沈寒溪退出了顧沐風的懷抱,低頭抿了抿唇,總感覺自己太無情了些。
宴會定在s國海城中心,程家旗下最大的酒店——百堂齊聚。
韓墨羽按照約定時間在警局門口等顧沐風,卻沒有見到沈寒溪。
“顧廳長?沈小姐呢?”韓墨羽穿着一身深藍色西裝,将頭發向後梳得整齊,鼻梁上架着一副黑框眼鏡,右手胳膊夾了一個真皮公文包,倒是一副正經嚴肅的科學家作派。
顧沐風擡眸看了他一眼,“管好自己的事。

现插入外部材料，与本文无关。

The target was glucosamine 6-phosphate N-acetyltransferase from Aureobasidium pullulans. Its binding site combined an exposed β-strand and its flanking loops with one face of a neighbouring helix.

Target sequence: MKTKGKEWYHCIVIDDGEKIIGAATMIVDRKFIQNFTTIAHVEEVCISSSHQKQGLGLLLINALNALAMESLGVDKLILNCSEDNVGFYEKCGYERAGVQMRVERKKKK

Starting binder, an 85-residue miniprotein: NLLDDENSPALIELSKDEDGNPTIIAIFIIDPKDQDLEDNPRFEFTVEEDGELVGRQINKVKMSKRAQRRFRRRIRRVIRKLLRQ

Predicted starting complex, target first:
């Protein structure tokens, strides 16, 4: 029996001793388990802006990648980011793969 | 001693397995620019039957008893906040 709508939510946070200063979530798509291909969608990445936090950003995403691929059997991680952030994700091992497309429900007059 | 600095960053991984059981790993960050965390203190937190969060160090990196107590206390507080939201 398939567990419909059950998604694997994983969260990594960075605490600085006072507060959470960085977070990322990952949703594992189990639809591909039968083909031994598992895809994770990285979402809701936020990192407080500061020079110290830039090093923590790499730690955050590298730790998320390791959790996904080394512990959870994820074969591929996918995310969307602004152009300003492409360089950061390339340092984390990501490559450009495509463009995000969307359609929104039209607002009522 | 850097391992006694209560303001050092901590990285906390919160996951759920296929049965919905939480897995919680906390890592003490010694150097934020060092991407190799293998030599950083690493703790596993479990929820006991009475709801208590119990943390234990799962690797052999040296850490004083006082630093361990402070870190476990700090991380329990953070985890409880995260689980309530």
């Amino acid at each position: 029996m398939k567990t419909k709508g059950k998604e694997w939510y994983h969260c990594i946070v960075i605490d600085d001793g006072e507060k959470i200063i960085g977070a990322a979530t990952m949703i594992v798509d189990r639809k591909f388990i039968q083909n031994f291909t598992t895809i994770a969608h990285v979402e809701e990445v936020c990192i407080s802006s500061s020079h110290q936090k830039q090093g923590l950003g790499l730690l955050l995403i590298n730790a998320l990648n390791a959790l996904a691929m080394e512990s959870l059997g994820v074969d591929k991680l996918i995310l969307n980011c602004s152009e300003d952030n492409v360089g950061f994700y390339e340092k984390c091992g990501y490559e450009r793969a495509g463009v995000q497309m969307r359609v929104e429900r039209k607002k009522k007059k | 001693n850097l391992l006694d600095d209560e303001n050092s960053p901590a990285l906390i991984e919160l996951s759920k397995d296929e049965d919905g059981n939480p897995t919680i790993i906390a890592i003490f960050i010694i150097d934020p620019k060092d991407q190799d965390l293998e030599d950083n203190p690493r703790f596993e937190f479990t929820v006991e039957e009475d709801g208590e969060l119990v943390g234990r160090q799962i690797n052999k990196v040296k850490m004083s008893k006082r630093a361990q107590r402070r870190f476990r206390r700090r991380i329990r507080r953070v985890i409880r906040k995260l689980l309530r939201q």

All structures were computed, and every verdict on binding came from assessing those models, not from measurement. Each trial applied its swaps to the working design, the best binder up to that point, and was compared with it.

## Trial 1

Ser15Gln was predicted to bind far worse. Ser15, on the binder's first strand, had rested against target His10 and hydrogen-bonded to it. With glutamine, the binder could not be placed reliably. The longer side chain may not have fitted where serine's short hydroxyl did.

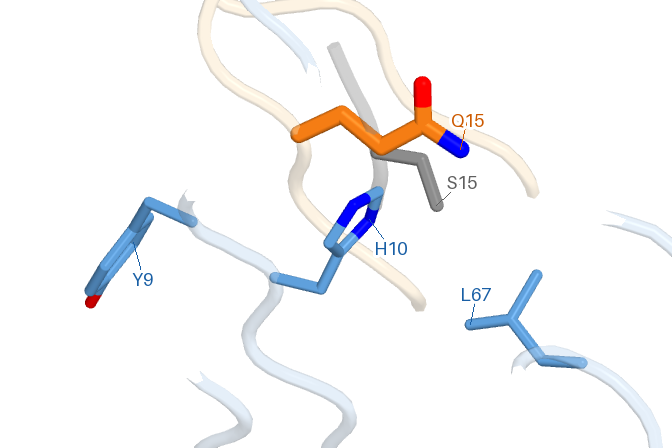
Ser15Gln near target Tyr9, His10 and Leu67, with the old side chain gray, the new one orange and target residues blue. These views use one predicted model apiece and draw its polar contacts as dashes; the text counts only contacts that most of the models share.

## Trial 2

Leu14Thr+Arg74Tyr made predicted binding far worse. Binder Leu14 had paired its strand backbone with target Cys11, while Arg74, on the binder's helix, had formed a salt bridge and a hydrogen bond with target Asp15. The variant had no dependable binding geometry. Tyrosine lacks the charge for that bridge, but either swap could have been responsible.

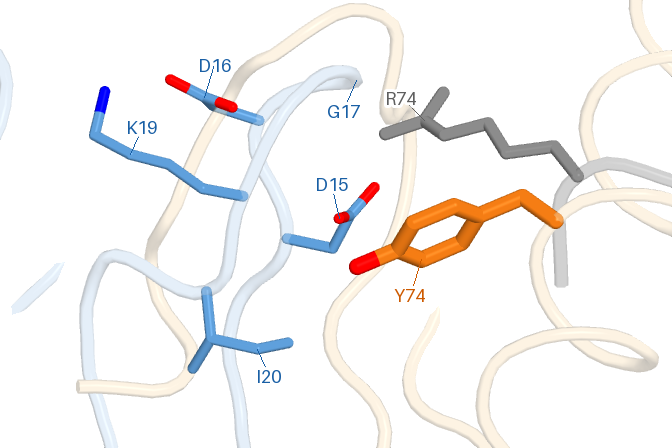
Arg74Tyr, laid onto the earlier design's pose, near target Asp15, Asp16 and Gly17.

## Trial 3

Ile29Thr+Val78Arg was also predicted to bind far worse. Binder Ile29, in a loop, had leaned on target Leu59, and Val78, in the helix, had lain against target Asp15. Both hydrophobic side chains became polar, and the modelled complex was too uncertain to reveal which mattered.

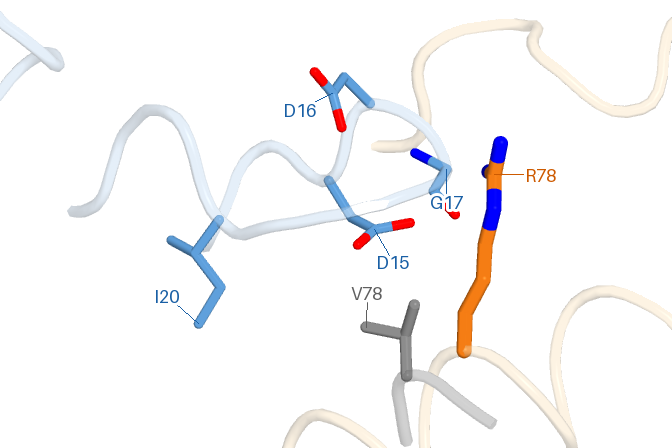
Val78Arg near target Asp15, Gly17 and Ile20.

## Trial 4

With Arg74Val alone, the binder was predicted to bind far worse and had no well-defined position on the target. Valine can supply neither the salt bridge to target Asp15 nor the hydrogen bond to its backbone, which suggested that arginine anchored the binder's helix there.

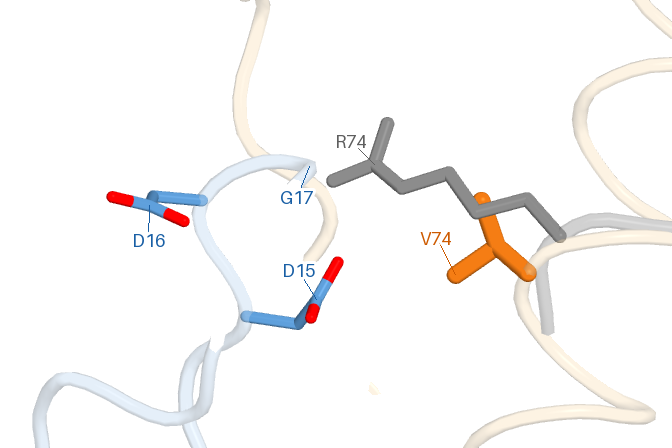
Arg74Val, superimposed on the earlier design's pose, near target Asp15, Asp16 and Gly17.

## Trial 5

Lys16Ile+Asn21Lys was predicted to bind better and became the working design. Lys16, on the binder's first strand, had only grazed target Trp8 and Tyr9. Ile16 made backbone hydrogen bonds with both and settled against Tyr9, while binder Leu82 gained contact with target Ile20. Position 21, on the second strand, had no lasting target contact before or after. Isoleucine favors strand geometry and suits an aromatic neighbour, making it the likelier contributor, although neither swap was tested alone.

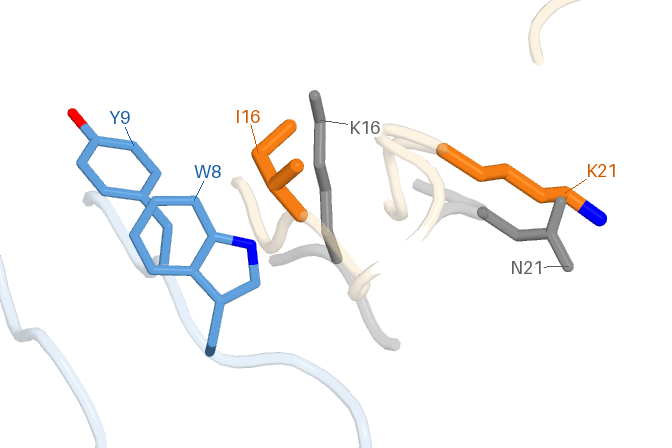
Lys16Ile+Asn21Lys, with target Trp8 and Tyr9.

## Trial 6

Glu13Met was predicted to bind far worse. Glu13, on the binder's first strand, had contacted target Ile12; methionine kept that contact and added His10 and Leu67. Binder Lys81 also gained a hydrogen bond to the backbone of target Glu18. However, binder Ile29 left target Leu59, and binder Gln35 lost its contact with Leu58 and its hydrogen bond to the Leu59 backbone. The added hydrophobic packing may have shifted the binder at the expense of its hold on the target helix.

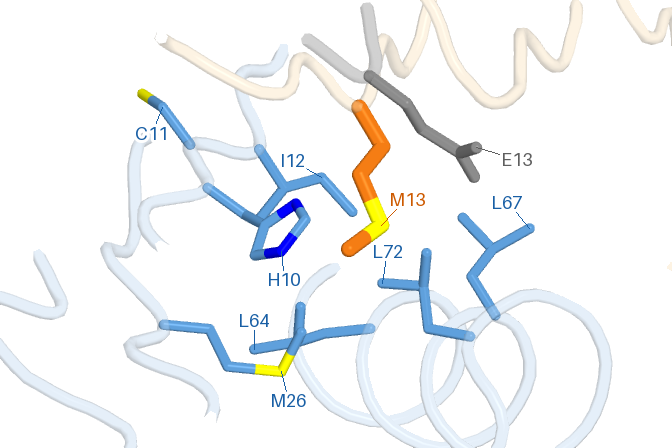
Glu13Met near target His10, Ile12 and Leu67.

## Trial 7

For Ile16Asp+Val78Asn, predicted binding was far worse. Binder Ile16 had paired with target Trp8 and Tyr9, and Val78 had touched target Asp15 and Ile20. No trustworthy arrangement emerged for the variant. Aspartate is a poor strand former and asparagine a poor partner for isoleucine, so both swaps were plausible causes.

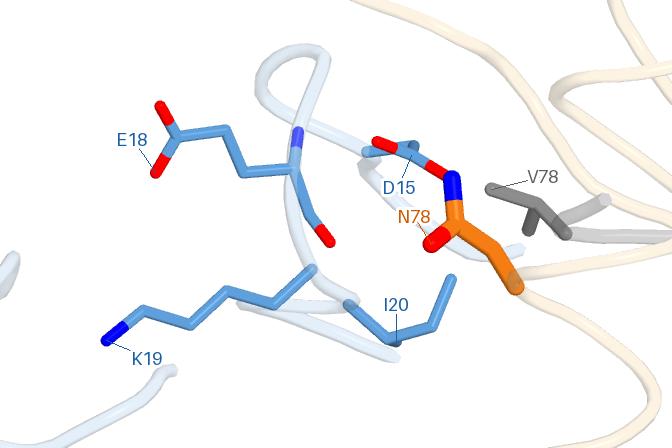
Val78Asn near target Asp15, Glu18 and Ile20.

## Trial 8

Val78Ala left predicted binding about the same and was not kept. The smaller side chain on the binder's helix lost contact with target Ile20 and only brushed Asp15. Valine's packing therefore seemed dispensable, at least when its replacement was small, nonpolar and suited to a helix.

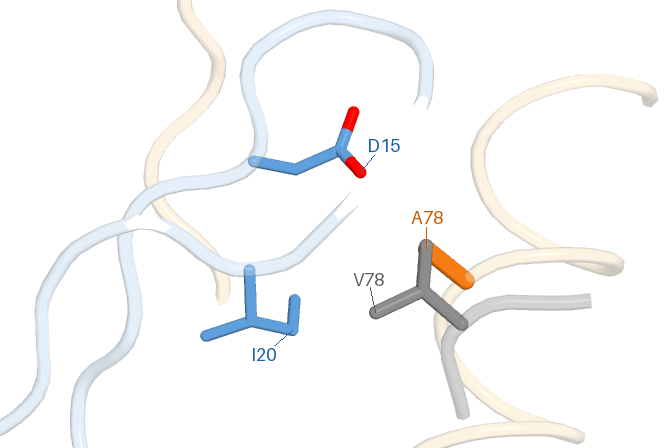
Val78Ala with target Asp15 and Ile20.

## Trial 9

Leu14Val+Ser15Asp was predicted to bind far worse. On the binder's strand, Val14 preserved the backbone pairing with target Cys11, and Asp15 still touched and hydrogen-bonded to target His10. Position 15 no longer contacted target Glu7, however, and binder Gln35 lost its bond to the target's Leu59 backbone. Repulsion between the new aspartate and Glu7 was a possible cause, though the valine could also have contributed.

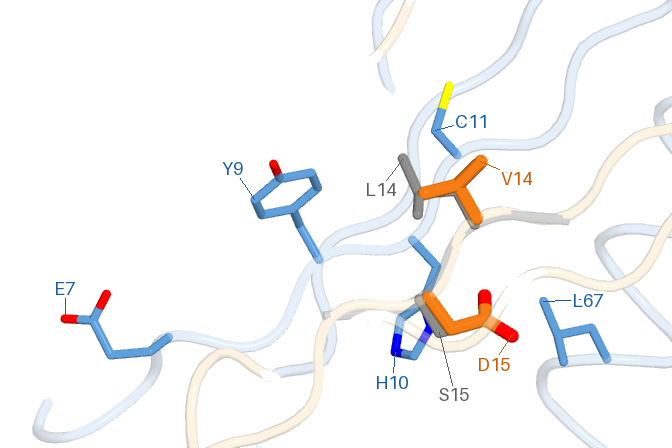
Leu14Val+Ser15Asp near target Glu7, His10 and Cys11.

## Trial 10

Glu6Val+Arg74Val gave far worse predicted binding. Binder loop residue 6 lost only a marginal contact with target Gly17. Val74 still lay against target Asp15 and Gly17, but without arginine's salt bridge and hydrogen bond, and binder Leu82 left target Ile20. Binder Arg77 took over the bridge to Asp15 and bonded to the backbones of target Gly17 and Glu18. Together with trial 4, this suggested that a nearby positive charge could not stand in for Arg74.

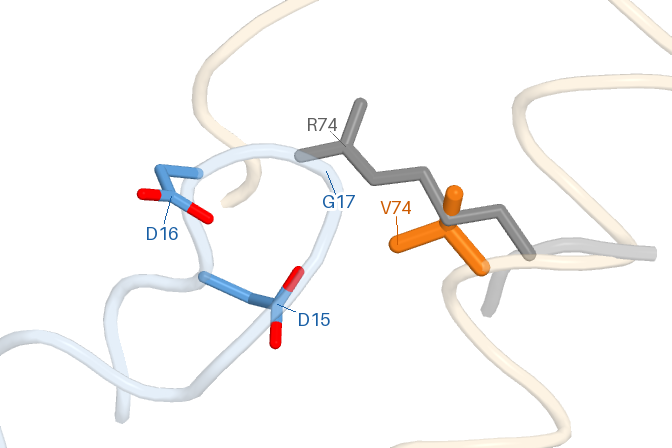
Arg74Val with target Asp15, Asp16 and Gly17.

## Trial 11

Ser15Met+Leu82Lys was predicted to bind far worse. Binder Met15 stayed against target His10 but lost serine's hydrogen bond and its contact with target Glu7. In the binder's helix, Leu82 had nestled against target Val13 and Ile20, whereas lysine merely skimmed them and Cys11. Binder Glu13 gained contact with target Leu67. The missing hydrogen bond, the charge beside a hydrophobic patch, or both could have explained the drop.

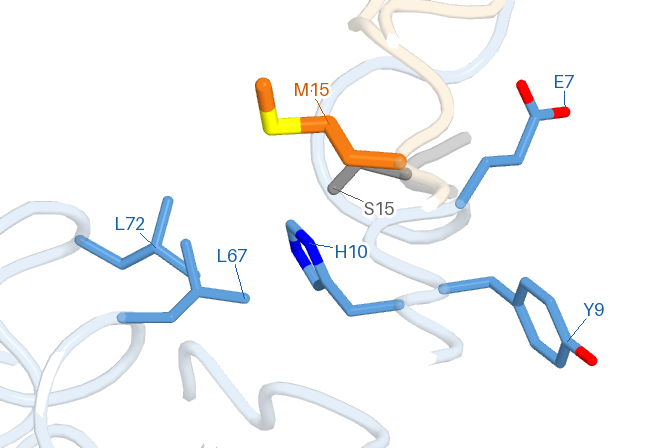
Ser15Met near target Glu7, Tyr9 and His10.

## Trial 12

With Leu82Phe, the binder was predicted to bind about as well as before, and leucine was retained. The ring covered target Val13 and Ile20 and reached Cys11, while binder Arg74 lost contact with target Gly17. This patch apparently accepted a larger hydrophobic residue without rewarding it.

”語氣淡淡。
聞言,韓墨羽輕扯了扯嘴角,閉口不言了。
——
沈寒溪已經到了百堂齊聚的門口,她身着一身酒紅色的旗袍,頭發随意地挽着,插了一根銀钗,钗子細頭沒入長發,掩去了泛着寒的冷光。
她化了一個十分古典的妝容,明明是婉約動人的淡雅妝容,卻總帶着那點千嬌百媚的勾人。
她到的略早,現在也沒有幾個人來,通過酒店的安檢,沈寒溪便上了樓,到了給自己準備的客房。
房間寬敞明亮,斜角櫃上擺着價值連城的瓷瓶,衣櫃裏給她準備好的衣物,都爲限定的精品。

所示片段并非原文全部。